The strategy includes a focus on performance funding. It seeks to direct money toward education and training providers that generate measurable returns in employment, earnings, and credentials awarded.
On the data front, the three departments will seek to coordinate across a wide range of databases to create a “single, integrated framework for tracking education-to-employment outcomes, reducing duplication, and improving cross-agency data alignment.”
The agencies also will seek to develop a public Credentials of Value scorecard, which sounds similar to a system Texas has been building.
Also this week, the Labor Department debuted a performance dashboard to track the effectiveness of Workforce Innovation and Opportunity Act programs. With data from 550 workforce development boards around the country, the public-facing tool includes earnings, employment, and credential attainment rates for WIOA program participants.
Ivy League U.’s and Community Colleges
The administration describes its talent strategy and focus on workforce programs as a corrective to leaning too heavily on the traditional four-year college model.
“For decades, America’s labor market relied on the university system to develop new generations of workers,” the report says. “But this ‘college-for-all’ approach has failed, and the patchwork of non-college programs targeting occupation-specific skills is inadequate to replace it.”
The broad brushstrokes of this new approach arrive as the White House has begun to make good on President Trump’s promise in May to take money away from Harvard University and give it to trade schools. Those moves are part of the administration’s aggressive, wide-ranging pressure campaign against universities.
According to reports from The New York Times and Bloomberg, Harvard has signaled a willingness to contribute $500M to workforce training programs in exchange for the restoration of more than $2B in frozen federal funds.
The administration has a precedent to lean on, having recently secured a voluntary agreement from Brown University to contribute $50M over 10 years to workforce development organizations in Rhode Island.
Brown will choose the locations and distribute the funds, says a university spokeswoman: “The agreement aligns with long-standing initiatives to support local partners who make a difference in the lives of thousands of Rhode Islanders and prove to be powerful engines of economic mobility in the state we call home.”

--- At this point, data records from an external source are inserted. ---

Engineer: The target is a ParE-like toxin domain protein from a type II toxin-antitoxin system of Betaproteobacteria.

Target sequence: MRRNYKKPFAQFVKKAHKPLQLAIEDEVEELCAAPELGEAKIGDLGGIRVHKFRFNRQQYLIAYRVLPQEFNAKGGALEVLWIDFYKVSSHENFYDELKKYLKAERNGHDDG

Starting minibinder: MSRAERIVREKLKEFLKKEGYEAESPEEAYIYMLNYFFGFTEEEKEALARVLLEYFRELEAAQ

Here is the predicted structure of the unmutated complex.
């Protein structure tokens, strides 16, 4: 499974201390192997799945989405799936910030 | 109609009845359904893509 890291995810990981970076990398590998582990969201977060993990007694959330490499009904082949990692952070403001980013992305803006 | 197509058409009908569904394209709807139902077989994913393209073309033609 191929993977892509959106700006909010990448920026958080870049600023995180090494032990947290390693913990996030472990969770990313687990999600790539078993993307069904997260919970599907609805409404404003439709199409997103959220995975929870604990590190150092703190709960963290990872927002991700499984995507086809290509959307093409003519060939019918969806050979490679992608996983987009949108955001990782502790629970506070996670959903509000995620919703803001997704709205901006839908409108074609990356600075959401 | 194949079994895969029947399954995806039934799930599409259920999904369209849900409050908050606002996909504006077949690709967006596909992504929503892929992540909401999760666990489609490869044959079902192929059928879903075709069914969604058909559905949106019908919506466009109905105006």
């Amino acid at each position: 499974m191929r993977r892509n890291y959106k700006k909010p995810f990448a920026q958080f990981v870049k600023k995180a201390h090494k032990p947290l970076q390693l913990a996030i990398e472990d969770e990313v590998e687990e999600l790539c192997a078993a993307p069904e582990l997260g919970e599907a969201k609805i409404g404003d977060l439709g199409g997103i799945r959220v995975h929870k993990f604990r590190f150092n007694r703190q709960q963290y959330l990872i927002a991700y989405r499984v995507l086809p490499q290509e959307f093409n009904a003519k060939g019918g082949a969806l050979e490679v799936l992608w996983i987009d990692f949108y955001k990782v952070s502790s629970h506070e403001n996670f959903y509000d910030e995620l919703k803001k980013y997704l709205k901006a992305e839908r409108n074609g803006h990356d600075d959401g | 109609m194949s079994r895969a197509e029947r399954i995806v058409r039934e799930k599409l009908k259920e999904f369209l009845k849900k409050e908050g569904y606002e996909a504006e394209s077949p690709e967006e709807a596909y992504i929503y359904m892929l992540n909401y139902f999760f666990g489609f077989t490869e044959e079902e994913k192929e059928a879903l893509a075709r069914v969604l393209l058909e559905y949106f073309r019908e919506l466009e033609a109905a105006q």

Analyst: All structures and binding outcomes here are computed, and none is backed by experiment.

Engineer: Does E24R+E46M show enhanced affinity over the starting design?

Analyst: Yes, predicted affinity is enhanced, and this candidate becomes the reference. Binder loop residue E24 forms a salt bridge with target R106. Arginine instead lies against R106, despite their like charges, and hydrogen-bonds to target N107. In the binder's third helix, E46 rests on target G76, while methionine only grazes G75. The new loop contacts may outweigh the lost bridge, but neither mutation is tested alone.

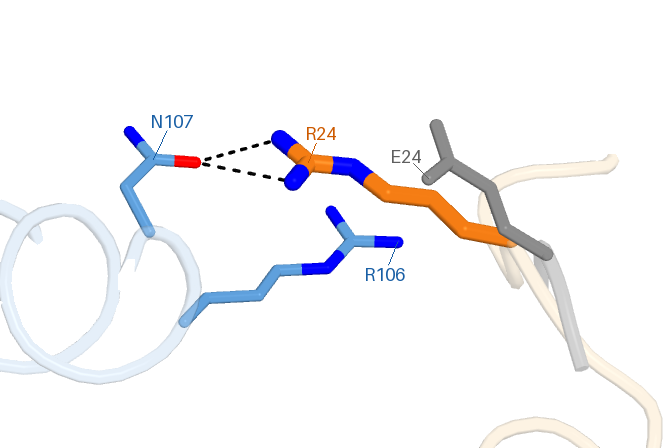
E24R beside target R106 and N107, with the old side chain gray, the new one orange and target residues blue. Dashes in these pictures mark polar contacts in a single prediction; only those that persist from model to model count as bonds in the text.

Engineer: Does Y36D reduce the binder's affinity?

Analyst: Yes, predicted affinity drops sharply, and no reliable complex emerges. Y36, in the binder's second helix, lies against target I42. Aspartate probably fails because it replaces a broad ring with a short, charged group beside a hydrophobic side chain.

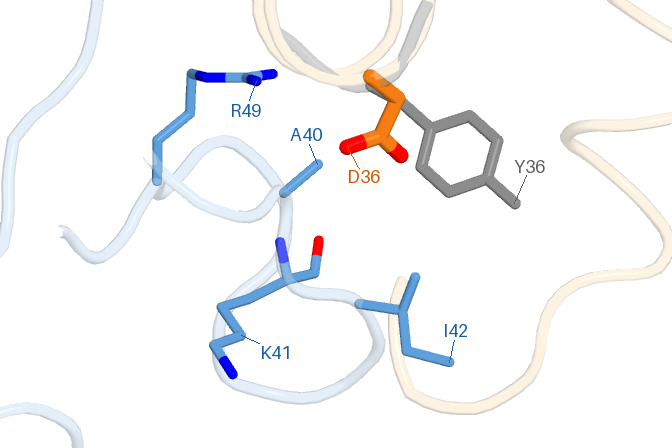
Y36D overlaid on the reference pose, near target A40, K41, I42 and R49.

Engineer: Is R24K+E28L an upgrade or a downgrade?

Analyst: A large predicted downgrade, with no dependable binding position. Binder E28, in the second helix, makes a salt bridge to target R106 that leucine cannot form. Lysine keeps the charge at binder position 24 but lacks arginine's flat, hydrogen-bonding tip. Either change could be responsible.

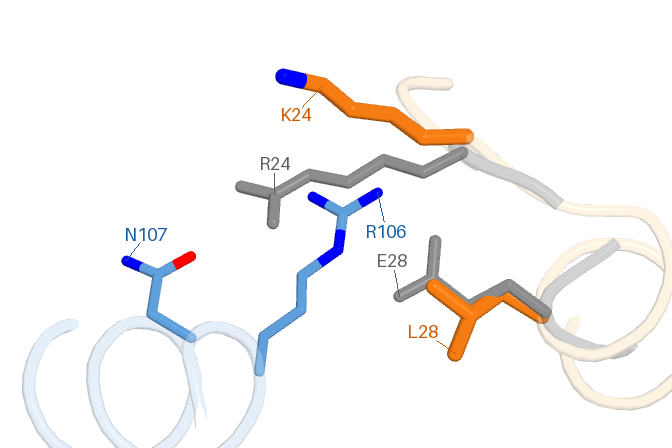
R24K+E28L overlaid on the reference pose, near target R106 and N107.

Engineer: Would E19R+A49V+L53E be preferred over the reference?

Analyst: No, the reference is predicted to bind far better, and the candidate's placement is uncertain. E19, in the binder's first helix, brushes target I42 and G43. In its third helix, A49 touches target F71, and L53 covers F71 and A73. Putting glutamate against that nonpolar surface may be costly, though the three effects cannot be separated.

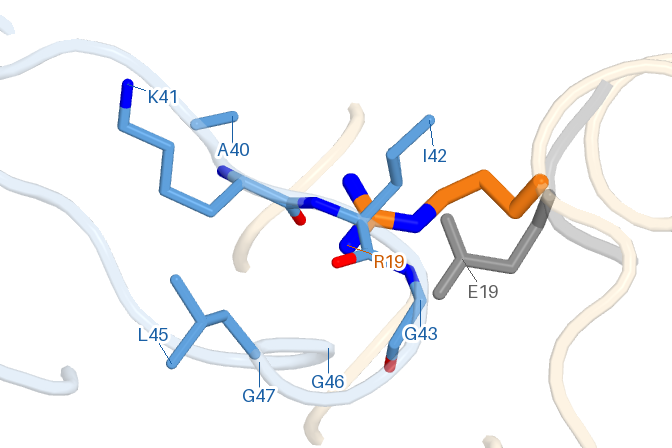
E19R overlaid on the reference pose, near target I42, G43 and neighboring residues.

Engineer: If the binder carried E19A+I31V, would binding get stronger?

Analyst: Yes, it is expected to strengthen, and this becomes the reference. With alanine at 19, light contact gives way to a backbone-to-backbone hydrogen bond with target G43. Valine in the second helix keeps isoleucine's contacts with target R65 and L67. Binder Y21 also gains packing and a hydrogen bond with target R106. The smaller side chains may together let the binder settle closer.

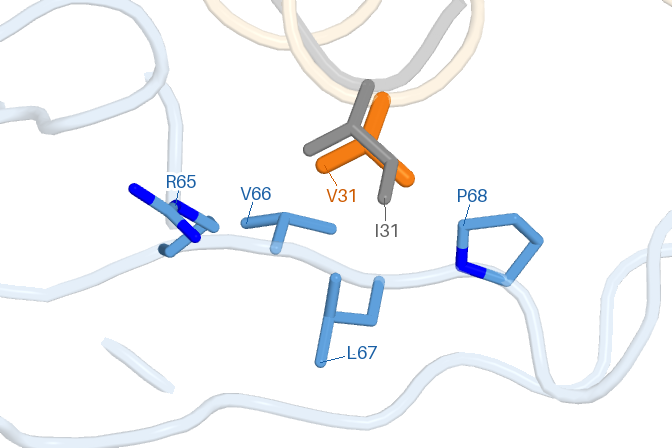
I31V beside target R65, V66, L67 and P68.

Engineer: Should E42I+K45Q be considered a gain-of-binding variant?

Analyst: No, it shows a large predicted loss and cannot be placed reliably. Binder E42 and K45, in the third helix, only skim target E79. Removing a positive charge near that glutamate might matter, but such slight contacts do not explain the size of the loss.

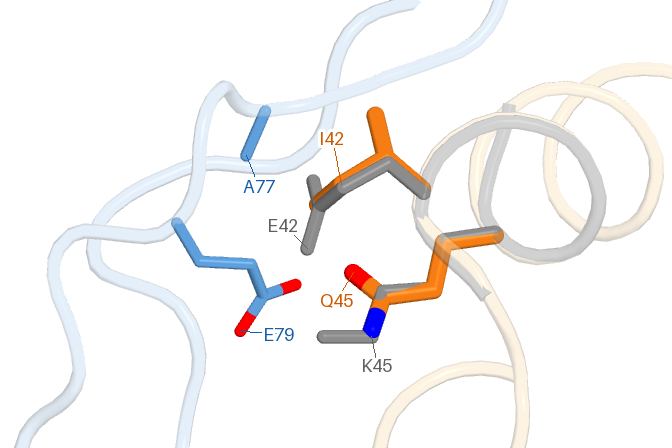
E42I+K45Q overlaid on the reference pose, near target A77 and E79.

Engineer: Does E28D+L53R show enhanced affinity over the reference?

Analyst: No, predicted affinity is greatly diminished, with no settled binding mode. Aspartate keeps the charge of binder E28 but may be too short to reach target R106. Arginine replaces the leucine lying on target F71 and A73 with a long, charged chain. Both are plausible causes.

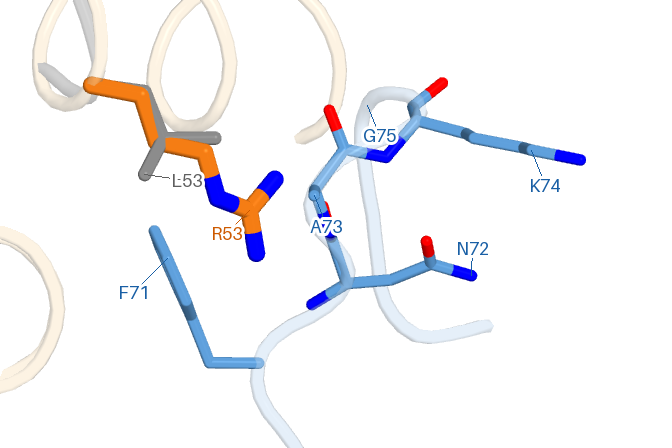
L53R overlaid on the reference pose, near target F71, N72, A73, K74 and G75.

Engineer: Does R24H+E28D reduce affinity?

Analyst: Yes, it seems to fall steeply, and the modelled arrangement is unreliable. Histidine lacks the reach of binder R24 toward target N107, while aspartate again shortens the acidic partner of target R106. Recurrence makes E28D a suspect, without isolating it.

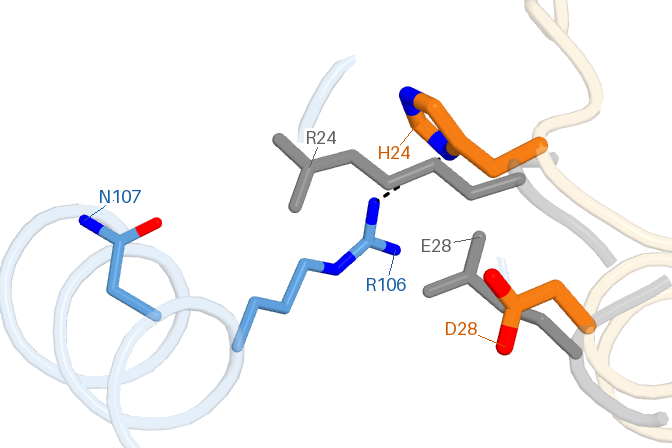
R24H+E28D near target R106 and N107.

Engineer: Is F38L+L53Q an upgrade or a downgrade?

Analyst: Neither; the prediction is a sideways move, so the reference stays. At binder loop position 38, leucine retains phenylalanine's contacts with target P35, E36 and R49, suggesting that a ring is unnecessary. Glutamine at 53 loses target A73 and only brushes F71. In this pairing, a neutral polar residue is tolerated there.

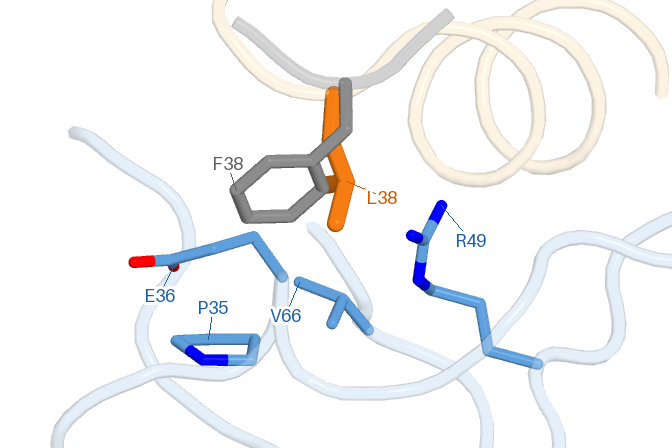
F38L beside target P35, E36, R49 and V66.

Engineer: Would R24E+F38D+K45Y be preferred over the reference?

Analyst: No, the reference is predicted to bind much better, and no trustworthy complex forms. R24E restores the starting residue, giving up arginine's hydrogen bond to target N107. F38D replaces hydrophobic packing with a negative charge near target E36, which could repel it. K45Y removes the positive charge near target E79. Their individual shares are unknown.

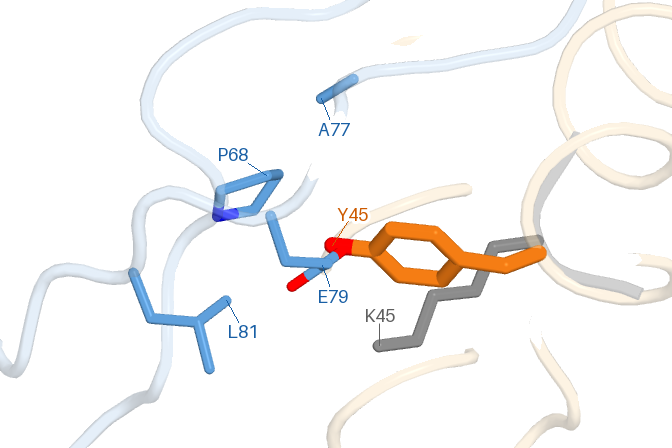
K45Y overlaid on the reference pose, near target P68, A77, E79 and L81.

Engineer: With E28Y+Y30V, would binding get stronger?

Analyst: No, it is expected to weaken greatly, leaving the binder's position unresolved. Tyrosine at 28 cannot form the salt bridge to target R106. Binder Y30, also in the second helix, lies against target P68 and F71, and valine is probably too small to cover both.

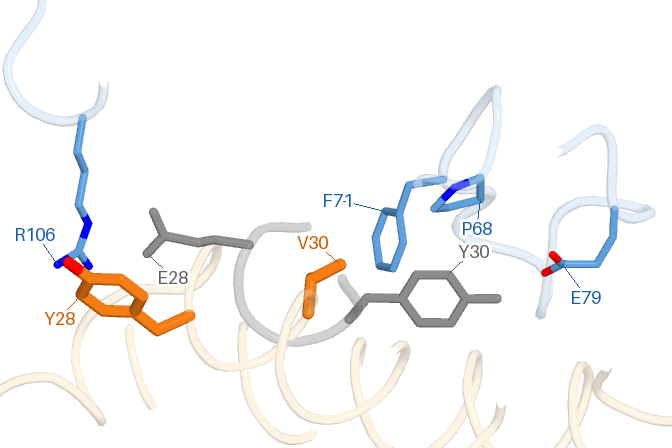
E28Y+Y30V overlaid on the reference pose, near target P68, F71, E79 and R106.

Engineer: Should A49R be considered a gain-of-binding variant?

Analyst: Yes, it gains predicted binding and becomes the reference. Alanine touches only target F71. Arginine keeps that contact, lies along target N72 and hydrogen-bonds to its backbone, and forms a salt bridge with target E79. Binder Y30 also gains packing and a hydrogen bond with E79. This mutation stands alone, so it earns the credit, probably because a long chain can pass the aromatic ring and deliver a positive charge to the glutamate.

Trump’s pitting of job training against traditional college could pose risks to workforce programs. The pendulum in Washington tends to swing, and zero-sum thinking won’t cut it if the goal is to help millions of Americans break into better careers.
Another big question for many across higher education and workforce development is the extent to which Trump’s Republican Party thinks community colleges can be part of the solution to the nation’s labor market challenges. So far, the signals haven’t been good for the two-year sector.
For example, as it moves career and technical education programs to the Labor Department and away from the Education Department, the administration wants to limit federal CTE funding to K–12 schools while seeking a $400M cut to annual federal support for those programs at community colleges and area CTE centers.
It wasn’t all bad news for the college degree in the talent strategy—the apprenticeship degree got a shout-out in the report.
The call to expand job-embedded degree programs is further evidence that the model is a priority across geographic boundaries and political parties, says Joe E. Ross, president of Reach University, which offers apprenticeship degree programs and has experienced abrupt cuts by the Trump administration.
The Kicker: “I think this is the first time the executive branch has ever mentioned the concept,” he says. “There is room in this plan for a different kind of degree.”
— Elyse Ashburn contributed reporting for this article.